O deslocar do processo de etiquetagem da pobreza para cenários de “dependência
patológica” e de “desamparo moral” é instigado pelos empresários morais,
provenientes da direita político-partidária, causando uma rutura qualitativa
nas representações dominantes. Em 2009 o RSI deixa de ser associado à pobreza,
ao verificarmos uma quebra no número de incidências do conceito “pobreza”,
transferindo o RSI para o campo da “malandrice”. Esta alteração quantitativa e
qualitativa da associação do RSI deve-se à campanha legislativa para a
Assembleia da República, que decorreu em 2009, onde o RSI se torna um foco
noticioso sujeito ao escrutínio político. Com o surgimento dos primeiros sinais
do impacto da crise financeira em 2009 e em 2010, dão-se os primeiros passos
para a domesticação do RSI que, assente nas representações negativas dos
beneficiários, estrutura a legitimação da passagem das políticas de welfarepara
workfare.
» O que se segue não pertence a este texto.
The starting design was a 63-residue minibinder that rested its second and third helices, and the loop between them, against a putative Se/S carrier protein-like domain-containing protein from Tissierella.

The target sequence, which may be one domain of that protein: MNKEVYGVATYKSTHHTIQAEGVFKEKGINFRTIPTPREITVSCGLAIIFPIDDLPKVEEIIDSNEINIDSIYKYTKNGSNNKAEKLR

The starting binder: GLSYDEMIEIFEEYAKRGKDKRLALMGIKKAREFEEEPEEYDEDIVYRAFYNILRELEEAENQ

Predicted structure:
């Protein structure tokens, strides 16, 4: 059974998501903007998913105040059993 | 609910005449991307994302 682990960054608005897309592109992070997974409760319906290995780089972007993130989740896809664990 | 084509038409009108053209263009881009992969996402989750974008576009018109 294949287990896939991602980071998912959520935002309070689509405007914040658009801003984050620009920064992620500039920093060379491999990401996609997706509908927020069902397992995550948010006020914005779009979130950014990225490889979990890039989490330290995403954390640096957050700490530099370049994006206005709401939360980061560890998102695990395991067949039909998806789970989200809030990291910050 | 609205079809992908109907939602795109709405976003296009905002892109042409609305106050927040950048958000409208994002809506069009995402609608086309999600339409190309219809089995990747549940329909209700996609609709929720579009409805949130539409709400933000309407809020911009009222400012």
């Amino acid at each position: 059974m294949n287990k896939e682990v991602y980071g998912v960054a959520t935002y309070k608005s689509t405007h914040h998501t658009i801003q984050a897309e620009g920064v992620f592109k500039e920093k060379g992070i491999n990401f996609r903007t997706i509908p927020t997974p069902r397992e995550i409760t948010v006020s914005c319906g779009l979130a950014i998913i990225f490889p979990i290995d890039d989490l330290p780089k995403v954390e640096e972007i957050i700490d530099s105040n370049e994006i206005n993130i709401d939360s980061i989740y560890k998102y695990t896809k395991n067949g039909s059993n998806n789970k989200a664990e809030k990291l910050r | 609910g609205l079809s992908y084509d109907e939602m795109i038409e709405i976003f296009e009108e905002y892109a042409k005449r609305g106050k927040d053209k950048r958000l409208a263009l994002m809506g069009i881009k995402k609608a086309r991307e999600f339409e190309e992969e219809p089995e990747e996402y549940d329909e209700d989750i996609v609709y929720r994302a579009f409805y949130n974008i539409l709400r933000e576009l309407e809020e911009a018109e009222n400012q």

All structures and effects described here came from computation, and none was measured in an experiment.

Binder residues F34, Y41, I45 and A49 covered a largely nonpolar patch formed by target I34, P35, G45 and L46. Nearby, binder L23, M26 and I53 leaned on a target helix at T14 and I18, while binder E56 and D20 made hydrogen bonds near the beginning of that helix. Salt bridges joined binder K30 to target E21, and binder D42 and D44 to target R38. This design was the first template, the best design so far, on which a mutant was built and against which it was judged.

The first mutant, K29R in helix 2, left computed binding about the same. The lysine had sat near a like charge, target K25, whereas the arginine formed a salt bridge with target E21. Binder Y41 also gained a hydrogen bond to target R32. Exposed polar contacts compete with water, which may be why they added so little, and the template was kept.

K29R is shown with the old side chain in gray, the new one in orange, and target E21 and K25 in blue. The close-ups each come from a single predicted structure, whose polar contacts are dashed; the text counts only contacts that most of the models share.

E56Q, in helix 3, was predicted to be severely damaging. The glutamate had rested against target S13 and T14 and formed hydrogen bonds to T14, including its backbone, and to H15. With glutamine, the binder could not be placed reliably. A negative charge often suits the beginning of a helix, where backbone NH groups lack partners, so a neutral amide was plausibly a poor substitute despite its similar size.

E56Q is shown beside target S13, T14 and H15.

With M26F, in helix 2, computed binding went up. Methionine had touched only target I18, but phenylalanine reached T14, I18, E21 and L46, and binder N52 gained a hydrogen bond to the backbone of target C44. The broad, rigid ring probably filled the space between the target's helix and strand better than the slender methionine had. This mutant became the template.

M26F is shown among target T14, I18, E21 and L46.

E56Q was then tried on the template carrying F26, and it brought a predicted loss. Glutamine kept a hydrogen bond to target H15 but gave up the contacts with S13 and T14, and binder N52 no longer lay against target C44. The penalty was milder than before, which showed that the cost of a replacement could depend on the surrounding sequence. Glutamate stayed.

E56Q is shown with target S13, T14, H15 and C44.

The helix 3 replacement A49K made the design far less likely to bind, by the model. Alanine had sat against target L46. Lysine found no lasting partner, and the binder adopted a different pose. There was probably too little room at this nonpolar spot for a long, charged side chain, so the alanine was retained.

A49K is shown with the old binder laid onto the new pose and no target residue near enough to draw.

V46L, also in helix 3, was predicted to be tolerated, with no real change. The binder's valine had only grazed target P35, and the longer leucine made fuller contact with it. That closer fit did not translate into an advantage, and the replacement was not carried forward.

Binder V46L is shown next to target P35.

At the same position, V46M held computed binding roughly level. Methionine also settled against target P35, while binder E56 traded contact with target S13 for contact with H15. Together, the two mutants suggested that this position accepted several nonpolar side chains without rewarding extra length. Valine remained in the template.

Em 2011, com a intervenção da Troikaem Portugal, a intensificação da
crise da dívida soberana, aliada à perceção de que o RSI é uma política social
que financia “ladrões” e “preguiçosos”, a crise atua como catalisador de
grandes transformações no Estado-Providência.
A proliferação de pânicos morais é capaz, pela sua dimensão e pela sua
virulência, de legitimar a inflexão das políticas sociais e a retração da
intervenção estatal, redefinindo a fisionomia do Estado Social e das sociedades
(Wacquant, 2000). A associação do RSI a cenários e a comportamentos
caracterizados pelo desvio, bem como o enfoque na ética do trabalho como
elemento estruturante da vida social criam o contexto favorável à
descredibilização e à descapitalização não só desta medida particular, mas das
políticas sociais em geral.
Desta maneira, fica facilitada uma transição qualitativa da rede de segurança
do Estado-Providência para a montagem de uma rede disciplinar do Estado-
Penitenciário, em que os serviços sociais se transformam em instrumentos de
vigilância, controlo e disciplina das “classes perigosas”, uma vez que estas
provocam sentimentos de insegurança que legitimam o reforço do Estado Penal.
Apesar da fabricação das representações sociais parecer algo irrelevante, é o
elemento justificativo para os cortes na ação social, encarada como
“excessivamente generosa” para pessoas que fogem à ética do trabalho e “não
querem trabalhar”. A escalada deste tipo de etiquetagem intensifica o processo
de desfiliação, empurrando os beneficiários do RSI, já altamente
estigmatizados, para as margens da sociedade, instigando a profecia de desvio e
de destruição da moralidade dominante, numa auto profecia que, em certos casos,
se confirma.
As ideias não vivem sem organização e a disputa pela hegemonia é uma disputa
pela direção política das ideias26. A estratégia para efetuar uma profunda
reestruturação e realinhamento do Estado-Providência consiste em
descredibilizar o RSI tanto ao nível da sua implementação – ao demonstrar que
os beneficiários do RSI, os “maus pobres”, não merecem o apoio do Estado –,
como ao nível económico, ao apresentar a medida como um gasto excessivo. A
estratégia consiste em descredibilizar e punir, e o discurso em torno do RSI
torna-se fulcral e determinante, abrindo caminho para um declínio do estado
social e para a ascensão do estado brutal. A gestão do medo e da tolerância
zeroem torno do RSI torna-se uma questão da maior importância porque é uma
questão de poder e legitimação, que ganha uma crescente expressão no espaço
político para transformar o Estado-Providência em Estado Penitenciário.